17 pages • 34 minutes read
Darkness appears throughout “Probably twilight makes blackness dangerous.” In lines 1 and 2, “blackness,” and “darkness” refer to the physical kinds of darkness, either the absence of light or the saturation of color. The speaker uses three different types of description to explore the connotations of the absence of light: "twilight" is a visual murk, "blackness" is a racial marker, while "darkness" carries a valence of fear, evil, and bad intentions associated with the dangerous unknown. The speaker wonders why the uncertainty of “twilight” would render “blackness dangerous / Darkness” (Lines 1-2) in the mind of a would-be assassin, suggesting that other kinds of darkness can avoid such a characterization.

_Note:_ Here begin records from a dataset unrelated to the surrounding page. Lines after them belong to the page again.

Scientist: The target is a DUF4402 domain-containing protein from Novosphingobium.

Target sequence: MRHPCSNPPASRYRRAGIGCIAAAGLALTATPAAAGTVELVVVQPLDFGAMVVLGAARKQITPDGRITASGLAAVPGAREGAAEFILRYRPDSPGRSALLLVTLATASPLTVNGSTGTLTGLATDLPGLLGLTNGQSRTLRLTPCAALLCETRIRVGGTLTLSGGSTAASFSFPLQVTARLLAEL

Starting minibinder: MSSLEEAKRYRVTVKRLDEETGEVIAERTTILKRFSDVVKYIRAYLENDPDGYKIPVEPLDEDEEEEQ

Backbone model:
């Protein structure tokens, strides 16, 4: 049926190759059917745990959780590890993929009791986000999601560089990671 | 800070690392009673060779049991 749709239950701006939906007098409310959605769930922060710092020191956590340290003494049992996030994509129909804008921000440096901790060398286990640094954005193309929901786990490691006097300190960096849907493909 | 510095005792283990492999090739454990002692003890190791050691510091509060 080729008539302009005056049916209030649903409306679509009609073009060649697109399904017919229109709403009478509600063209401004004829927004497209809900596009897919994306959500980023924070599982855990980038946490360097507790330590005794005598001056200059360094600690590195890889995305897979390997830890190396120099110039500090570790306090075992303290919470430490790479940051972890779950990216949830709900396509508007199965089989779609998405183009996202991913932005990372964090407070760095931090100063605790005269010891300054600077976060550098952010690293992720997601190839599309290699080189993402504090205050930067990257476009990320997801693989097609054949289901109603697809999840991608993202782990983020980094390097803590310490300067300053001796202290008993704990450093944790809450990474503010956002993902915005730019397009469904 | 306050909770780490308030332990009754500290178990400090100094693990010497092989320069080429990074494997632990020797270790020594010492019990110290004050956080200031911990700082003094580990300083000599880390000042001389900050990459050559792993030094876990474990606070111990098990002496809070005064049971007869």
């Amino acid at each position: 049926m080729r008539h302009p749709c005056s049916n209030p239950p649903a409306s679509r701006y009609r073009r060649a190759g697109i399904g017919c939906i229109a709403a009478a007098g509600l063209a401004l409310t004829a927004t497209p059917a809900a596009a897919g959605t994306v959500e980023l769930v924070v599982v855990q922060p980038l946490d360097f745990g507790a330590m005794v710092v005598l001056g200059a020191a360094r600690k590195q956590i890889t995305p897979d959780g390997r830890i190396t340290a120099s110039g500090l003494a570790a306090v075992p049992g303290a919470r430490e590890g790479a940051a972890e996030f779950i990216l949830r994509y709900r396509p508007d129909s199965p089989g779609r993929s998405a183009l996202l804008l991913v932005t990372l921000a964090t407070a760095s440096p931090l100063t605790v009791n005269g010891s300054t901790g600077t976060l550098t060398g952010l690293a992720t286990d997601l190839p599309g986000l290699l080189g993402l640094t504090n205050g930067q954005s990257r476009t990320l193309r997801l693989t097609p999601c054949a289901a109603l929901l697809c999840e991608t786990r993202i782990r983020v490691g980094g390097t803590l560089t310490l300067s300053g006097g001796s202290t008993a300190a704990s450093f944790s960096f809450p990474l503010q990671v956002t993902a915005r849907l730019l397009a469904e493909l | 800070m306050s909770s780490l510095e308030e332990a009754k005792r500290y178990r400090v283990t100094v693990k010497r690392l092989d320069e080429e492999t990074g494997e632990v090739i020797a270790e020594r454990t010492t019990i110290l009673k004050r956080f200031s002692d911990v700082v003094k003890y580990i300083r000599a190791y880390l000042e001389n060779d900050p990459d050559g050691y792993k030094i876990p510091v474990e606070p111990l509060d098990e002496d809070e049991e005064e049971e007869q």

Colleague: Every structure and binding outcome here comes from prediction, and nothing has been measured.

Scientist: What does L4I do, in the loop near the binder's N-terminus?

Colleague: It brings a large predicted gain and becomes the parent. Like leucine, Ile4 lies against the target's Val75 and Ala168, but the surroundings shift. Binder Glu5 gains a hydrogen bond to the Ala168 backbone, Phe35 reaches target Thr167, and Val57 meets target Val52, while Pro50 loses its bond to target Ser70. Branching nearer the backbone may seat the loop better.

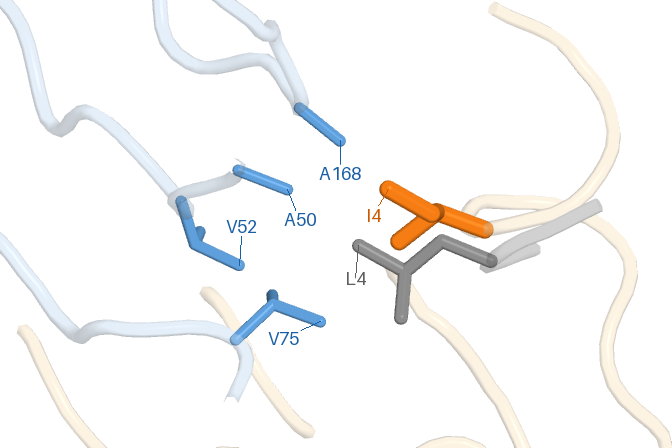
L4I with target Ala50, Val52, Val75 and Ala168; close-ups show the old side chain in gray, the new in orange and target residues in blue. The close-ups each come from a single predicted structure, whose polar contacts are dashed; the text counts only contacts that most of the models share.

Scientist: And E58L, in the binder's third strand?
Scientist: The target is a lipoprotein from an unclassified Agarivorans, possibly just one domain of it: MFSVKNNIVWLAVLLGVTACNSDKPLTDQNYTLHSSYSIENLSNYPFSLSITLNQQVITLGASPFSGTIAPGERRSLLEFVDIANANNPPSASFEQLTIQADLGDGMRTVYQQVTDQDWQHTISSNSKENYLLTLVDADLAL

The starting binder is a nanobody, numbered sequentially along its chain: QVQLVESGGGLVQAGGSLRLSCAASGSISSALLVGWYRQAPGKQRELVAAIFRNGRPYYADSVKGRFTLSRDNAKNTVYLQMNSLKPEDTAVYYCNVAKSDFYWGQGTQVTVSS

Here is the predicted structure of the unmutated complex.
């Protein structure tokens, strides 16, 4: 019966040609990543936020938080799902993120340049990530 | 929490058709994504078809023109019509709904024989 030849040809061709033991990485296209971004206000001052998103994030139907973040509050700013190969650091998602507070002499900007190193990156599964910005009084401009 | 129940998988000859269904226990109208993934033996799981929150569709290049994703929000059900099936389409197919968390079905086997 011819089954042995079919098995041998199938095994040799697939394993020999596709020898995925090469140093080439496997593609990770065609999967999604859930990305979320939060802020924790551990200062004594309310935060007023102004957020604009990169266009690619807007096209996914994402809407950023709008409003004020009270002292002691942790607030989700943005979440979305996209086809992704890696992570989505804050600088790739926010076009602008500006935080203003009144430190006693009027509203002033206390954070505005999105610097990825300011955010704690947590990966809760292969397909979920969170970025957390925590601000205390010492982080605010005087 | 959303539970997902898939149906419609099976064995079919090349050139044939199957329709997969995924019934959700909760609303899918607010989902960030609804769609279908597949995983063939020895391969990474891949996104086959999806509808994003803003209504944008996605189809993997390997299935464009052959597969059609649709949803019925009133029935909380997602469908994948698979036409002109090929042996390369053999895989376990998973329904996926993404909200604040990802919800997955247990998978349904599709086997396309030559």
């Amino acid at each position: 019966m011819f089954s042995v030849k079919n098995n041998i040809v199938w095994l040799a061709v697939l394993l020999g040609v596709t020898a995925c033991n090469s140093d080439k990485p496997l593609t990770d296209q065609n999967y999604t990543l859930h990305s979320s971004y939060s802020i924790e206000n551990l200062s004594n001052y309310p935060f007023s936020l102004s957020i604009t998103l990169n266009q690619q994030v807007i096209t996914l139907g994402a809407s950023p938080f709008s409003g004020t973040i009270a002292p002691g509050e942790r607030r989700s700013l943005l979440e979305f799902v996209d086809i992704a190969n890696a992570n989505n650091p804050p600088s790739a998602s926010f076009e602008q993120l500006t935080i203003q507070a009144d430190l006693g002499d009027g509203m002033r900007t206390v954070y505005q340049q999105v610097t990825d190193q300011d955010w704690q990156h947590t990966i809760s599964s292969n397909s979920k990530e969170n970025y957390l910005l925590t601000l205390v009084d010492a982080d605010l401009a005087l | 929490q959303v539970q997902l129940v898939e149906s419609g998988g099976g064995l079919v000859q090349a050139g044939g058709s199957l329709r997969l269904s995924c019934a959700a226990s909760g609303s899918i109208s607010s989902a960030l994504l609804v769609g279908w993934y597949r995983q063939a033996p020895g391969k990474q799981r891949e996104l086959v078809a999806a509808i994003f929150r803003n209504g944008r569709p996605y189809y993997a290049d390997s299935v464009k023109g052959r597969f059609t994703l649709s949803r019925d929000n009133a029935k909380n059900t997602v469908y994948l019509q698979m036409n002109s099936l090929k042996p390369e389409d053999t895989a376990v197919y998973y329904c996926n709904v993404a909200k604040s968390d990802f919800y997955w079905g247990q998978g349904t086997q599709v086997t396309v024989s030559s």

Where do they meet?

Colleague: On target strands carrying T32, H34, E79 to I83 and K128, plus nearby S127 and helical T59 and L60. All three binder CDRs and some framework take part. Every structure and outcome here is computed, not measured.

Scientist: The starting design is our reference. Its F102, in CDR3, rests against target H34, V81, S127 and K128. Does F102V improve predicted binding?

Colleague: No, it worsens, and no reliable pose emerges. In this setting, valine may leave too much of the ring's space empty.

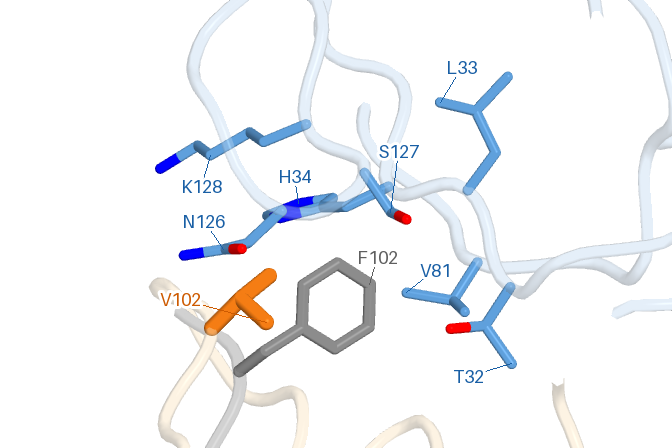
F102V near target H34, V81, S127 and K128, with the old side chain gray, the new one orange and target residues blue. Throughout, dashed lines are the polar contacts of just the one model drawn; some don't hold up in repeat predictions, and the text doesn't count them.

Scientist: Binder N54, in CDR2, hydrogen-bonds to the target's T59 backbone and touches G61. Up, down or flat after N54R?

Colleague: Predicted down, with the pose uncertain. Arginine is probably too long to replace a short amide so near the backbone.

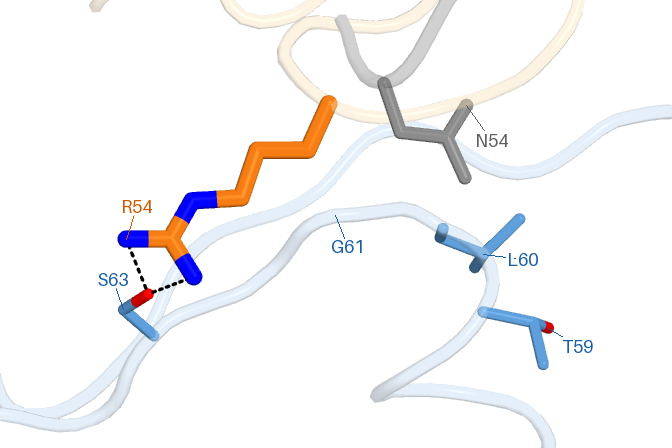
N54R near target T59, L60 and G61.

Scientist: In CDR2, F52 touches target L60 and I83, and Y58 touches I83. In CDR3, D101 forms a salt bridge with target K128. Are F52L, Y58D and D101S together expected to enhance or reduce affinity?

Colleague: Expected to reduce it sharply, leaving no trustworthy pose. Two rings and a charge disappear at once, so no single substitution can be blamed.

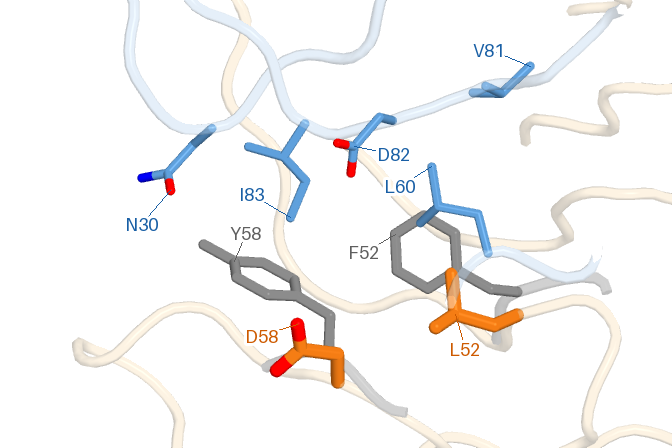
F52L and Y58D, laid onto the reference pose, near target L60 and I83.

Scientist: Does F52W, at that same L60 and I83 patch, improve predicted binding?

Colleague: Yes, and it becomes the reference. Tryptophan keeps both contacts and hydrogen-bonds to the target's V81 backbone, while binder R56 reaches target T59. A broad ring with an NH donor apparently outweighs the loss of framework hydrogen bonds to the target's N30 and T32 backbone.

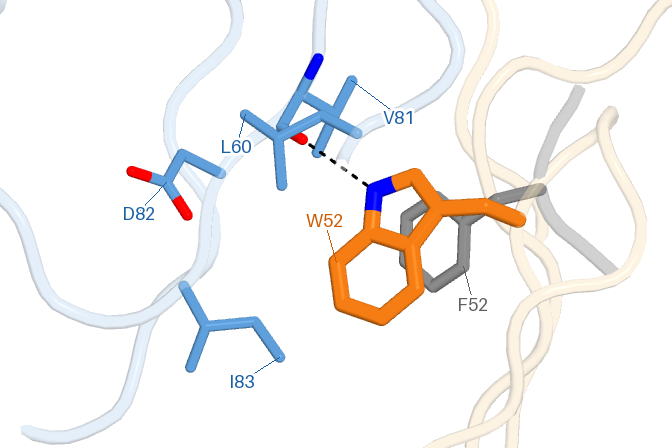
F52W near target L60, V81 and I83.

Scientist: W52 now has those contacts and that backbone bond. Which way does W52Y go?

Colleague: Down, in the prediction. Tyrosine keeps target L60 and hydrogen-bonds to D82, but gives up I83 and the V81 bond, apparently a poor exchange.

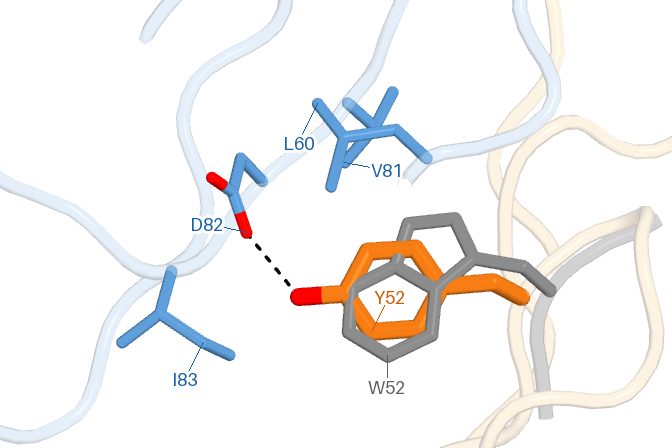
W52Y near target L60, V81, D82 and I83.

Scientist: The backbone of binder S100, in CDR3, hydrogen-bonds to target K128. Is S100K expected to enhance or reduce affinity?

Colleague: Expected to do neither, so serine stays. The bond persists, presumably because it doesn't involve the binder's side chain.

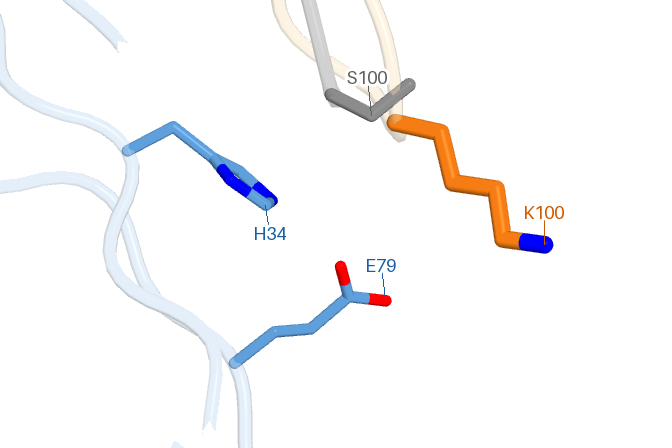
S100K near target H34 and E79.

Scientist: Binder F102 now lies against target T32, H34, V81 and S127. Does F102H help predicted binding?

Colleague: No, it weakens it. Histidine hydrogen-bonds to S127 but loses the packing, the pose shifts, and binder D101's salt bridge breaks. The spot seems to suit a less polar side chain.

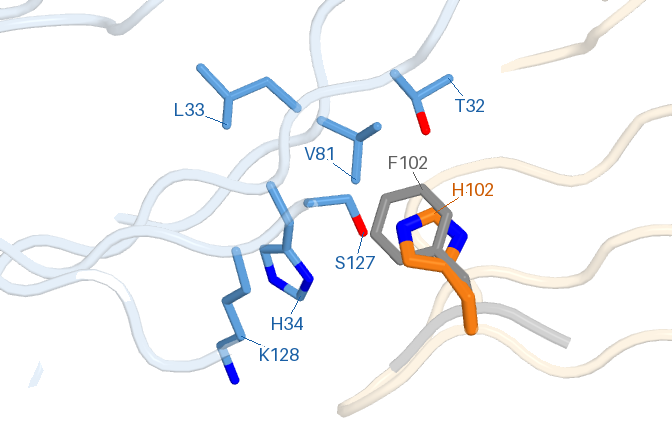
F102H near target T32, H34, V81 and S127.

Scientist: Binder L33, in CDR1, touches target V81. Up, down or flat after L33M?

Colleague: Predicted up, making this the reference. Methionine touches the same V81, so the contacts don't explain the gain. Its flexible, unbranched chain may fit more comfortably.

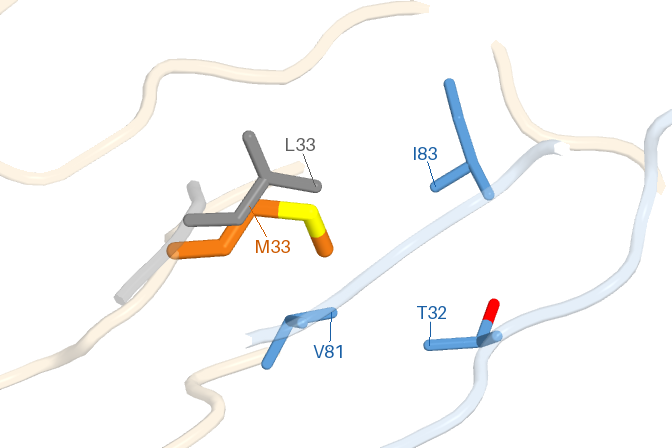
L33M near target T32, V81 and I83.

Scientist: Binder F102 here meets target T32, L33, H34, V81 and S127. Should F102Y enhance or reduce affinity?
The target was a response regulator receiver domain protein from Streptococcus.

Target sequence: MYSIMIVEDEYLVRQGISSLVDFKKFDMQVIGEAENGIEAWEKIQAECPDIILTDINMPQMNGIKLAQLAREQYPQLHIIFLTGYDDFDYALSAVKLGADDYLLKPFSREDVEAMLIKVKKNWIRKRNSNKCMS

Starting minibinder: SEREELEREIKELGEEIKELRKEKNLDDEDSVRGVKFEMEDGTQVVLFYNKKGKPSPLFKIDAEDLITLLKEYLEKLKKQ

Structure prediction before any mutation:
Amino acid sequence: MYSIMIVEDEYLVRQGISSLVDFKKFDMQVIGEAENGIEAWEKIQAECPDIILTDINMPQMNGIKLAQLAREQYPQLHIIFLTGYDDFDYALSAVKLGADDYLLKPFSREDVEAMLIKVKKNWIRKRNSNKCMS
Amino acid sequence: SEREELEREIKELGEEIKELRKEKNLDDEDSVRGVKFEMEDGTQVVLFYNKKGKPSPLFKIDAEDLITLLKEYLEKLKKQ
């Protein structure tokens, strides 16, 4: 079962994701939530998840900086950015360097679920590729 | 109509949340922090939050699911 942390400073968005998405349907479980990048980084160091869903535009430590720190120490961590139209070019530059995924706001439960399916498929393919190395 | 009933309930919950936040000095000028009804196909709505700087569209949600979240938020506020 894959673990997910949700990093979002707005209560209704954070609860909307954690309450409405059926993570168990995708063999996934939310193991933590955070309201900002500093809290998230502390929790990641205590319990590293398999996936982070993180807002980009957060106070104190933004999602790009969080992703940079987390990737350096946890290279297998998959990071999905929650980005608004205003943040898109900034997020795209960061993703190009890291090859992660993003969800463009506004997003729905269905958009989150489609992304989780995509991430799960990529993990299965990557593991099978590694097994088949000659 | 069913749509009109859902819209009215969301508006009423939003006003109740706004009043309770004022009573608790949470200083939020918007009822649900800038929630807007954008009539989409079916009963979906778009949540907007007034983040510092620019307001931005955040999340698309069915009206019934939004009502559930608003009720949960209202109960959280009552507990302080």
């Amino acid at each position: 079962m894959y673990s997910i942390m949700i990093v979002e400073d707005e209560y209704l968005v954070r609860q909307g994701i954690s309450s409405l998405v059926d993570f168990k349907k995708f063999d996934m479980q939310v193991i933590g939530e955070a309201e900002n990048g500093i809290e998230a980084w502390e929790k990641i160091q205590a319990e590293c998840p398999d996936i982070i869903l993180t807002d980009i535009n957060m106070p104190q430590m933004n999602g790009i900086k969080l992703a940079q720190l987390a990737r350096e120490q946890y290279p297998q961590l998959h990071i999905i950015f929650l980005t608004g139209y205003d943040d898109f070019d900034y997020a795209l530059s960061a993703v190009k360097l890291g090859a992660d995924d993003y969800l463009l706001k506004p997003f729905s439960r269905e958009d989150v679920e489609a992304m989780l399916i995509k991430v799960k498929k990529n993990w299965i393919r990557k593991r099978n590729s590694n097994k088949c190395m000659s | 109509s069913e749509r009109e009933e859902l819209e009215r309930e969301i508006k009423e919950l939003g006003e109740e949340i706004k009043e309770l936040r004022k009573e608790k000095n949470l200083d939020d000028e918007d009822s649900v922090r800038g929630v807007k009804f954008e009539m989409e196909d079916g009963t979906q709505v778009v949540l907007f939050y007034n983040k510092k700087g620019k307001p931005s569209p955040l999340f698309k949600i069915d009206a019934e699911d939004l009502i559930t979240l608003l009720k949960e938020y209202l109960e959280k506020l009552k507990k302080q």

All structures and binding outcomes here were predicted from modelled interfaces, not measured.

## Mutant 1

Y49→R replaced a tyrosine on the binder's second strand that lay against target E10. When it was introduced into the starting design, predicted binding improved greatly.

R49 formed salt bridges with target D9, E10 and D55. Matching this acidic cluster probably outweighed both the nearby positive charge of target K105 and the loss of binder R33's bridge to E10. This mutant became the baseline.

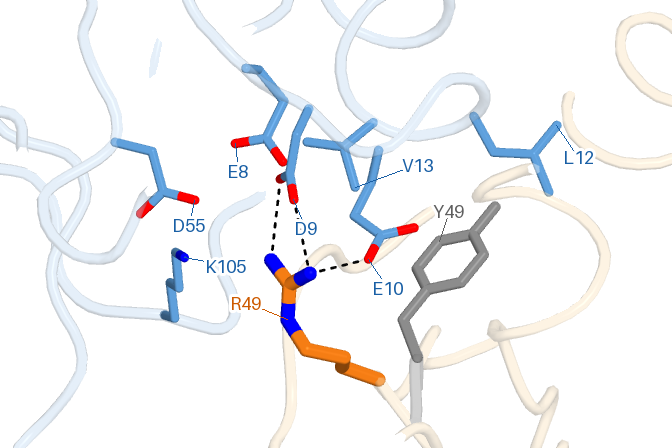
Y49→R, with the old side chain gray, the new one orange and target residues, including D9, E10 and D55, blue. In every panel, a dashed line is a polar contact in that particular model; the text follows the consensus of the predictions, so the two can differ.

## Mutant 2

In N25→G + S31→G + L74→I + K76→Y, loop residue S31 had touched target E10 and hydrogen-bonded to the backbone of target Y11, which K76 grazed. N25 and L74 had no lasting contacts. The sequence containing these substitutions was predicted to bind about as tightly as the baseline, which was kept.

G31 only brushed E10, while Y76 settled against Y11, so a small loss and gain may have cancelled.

The events in Sanford, Ferguson, and other places of racial violence remain clouded in euphemistic language: “something happened” (Lines 4-6). The danger heightens in present, as the unspeakable “happens / Almost everywhere” (Lines 7-8). “Someone is prey” (Line 9), but the speaker refuses to guess who will become prey in any specific interaction.
Images of darkness return in the “dark blue skin” (Lines 12, 13) passed down between father and son in the last lines of the poem. This time, when the first line of the poem repeats across lines 11 and 12, the speaker omits the adjective “dangerous” (Line 1) so that “darkness” (Line 12) becomes the chief descriptor for “blackness” (Line 11).